Deciding to embrace the pandemic, creatively speaking, was a similarly easy decision for many of the medium’s first-responder shows, though the how will vary show to show. “If we pretend like it’s an alter-universe where this thing hasn’t happened, we’d quaint ourselves into irrelevance,” says Tim Minear, who oversees Fox’s 911 and spinoff 911: Lone Star. Though he’s only recently reconvened the two writers rooms, he suspects his shows will attempt to live in real time, which will likely mean the characters are in masks doing temperature checks as firefighters would in real life. Dick Wolf is keeping plans for his sprawling Chicago empire closer to the vest, saying only that he and his writers “will be sensitive to the world around [them]” as they produce shows that are “relevant” and “entertaining.”
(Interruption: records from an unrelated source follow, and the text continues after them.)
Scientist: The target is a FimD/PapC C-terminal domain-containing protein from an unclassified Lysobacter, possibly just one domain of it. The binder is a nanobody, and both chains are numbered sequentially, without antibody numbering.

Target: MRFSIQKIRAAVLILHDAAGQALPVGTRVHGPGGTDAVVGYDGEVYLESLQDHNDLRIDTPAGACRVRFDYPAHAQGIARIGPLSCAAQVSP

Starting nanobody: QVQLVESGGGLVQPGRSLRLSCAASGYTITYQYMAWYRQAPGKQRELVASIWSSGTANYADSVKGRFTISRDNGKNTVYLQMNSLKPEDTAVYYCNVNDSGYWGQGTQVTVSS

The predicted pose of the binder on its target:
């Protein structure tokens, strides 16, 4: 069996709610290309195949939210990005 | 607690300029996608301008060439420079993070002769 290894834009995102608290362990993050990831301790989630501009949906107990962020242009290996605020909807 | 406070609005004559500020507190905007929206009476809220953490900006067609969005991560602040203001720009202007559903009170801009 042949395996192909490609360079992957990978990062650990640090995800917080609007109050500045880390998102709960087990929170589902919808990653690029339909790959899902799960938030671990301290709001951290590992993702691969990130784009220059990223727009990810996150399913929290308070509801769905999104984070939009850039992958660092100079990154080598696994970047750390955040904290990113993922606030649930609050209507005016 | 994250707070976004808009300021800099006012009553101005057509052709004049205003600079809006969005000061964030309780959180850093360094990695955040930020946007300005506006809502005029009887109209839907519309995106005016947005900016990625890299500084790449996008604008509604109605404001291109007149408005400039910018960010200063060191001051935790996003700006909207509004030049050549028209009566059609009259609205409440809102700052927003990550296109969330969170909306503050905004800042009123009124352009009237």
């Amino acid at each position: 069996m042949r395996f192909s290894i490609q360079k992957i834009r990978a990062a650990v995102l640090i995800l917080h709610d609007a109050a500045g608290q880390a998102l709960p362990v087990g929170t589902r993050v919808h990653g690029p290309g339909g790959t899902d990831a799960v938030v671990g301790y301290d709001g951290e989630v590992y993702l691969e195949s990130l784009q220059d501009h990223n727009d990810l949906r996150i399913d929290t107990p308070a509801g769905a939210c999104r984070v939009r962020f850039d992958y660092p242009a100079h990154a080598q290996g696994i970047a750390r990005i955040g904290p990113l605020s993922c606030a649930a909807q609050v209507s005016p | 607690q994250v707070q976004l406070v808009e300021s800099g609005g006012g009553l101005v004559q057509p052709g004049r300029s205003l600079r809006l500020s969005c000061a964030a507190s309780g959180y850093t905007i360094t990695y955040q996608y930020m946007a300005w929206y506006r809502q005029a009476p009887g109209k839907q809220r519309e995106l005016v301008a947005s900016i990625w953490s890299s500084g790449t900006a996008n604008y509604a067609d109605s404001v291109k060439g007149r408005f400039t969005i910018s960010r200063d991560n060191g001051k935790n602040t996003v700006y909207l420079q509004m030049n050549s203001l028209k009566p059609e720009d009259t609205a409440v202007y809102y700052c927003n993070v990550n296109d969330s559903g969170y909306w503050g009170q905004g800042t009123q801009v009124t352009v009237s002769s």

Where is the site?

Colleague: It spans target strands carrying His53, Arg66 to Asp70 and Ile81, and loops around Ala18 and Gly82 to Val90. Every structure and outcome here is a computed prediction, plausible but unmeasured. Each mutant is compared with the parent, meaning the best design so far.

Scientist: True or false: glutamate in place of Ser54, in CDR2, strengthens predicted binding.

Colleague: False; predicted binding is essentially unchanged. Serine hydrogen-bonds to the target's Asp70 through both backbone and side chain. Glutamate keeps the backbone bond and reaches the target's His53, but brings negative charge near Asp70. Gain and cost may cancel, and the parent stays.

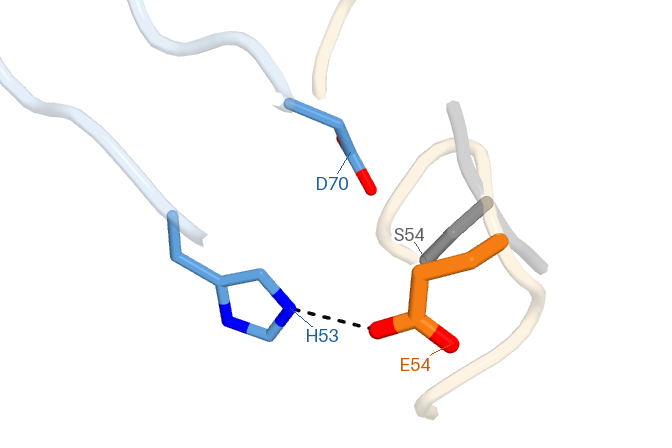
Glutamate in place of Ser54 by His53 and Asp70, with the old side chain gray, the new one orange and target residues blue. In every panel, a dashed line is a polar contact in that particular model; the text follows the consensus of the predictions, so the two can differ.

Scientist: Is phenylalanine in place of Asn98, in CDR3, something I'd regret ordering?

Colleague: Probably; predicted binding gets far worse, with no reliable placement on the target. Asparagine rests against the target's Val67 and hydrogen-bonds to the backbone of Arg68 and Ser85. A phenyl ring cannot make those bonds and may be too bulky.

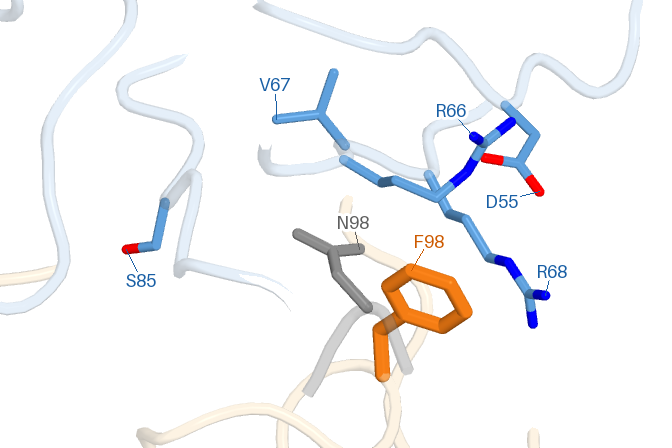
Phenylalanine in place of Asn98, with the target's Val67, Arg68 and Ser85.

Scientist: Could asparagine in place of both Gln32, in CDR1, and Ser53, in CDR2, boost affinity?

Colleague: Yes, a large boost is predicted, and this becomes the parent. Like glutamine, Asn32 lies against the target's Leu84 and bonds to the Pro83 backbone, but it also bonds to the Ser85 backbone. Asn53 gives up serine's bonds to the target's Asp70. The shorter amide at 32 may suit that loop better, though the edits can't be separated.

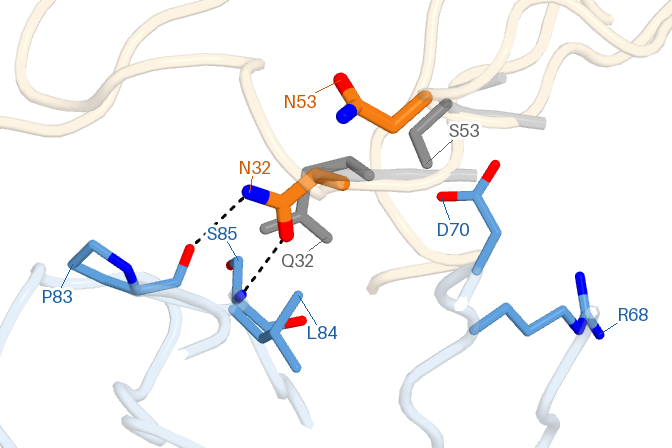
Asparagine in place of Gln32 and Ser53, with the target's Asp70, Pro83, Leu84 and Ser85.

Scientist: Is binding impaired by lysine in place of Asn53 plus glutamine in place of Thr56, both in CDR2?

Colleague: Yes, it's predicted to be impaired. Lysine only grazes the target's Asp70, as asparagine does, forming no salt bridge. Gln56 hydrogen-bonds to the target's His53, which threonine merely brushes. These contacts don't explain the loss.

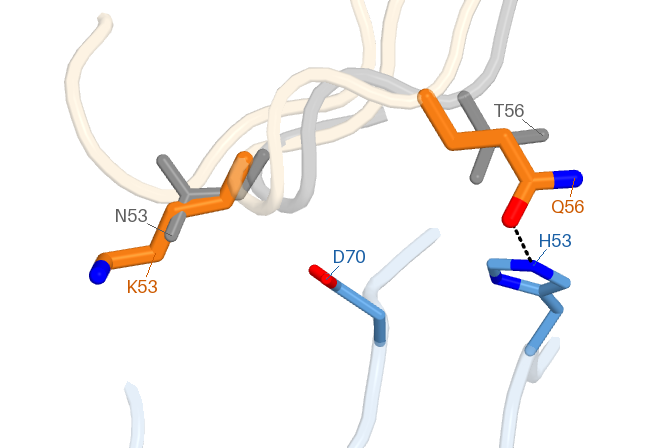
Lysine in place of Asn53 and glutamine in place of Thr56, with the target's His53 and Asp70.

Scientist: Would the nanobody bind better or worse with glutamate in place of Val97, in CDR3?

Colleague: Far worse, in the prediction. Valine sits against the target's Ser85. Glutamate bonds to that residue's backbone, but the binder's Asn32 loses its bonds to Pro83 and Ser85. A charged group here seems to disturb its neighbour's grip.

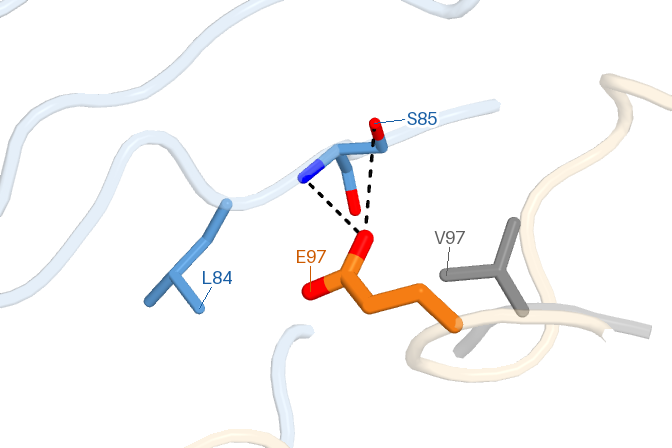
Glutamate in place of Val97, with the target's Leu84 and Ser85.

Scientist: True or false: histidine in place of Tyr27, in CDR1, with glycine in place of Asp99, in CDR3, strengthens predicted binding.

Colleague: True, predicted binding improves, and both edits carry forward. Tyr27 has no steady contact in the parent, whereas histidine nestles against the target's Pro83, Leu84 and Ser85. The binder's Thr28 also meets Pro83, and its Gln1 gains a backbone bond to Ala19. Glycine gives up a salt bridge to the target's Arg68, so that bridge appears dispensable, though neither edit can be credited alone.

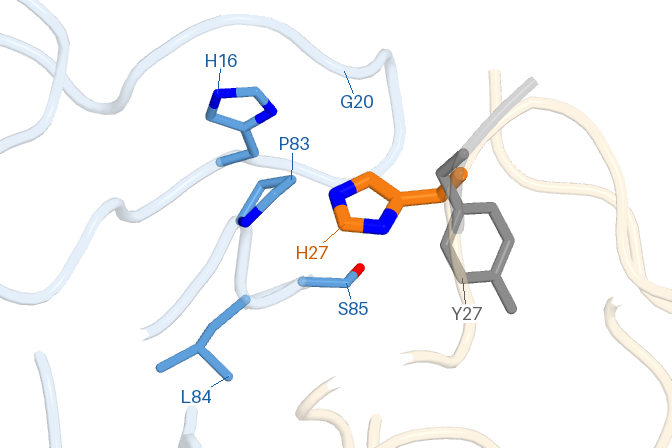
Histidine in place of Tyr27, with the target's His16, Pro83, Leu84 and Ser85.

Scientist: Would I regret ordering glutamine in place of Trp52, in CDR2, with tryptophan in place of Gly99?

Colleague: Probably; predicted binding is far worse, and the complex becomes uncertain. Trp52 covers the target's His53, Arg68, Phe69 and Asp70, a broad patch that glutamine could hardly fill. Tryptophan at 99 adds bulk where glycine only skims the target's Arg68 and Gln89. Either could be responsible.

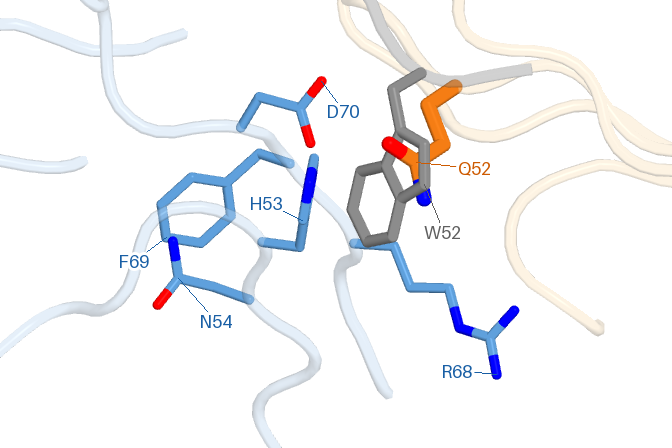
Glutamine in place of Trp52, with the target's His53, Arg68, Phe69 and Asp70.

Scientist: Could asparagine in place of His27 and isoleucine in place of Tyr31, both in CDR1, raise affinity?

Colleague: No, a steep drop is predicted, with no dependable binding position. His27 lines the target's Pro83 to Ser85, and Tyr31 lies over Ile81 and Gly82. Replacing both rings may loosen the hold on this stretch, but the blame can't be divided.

Of course, there are plenty more writers in Hollywood who simply aren’t interested in rehashing the devastation, nor living in its wake. It’s a camp Ryan Murphy finds himself in. The showrunner has read speculation online that the pandemic could be the subject of future installments of American Horror Story or American Crime Story, but he insists he’s intensely uninterested in either. “I’m personally more interested in things that are about hope, beauty and romance — the opposite of the darkness that we’re going through,” he says. “So those are the things that I’m writing and interested in as a sort of escape.” David Mandel, formerly of Veep, is considerably more blunt in his assessment. “I don’t want to be sitting at home in a quarantine watching a show about a quarantine,” he says, confirming that he, too, is steering clear. It’s a sentiment shared by 30 Rock vet Matt Hubbard, too, who recently tweeted, “No one is going to wanna watch a show about dating on Zoom when this is over. Don’t write it. Stay strong.” The tweet, which was laced with clapping and fist bumping emojis, has been liked by some 65,000 already.
For still others, wading into the realities of our current world presents additional creative challenges. Take Netflix’s forthcoming family comedy The Upshaws, for which Wanda Sykes is a writer and star. While the room did discuss writing in the quarantine, Sykes says it collectively decided it was safer to stick to the storylines pitched to Netflix pre-pandemic. In fact, she isn’t even confident she’d know how to layer COVID-19 into what was already in place for the characters. “If they’re concerned about a relationship as a deadly virus is going on, it looks kind of petty,” says Sykes, by way of example.
Even Philbin isn’t sure her bosses at ABC will be up for her show embracing the pandemic. “For all I know, they might say, ‘This show is meant to be a reprieve,’” she says, “‘and the last thing families want to tune into when they’re looking to take a break are more stories about the pandemic,’ and they may be right.”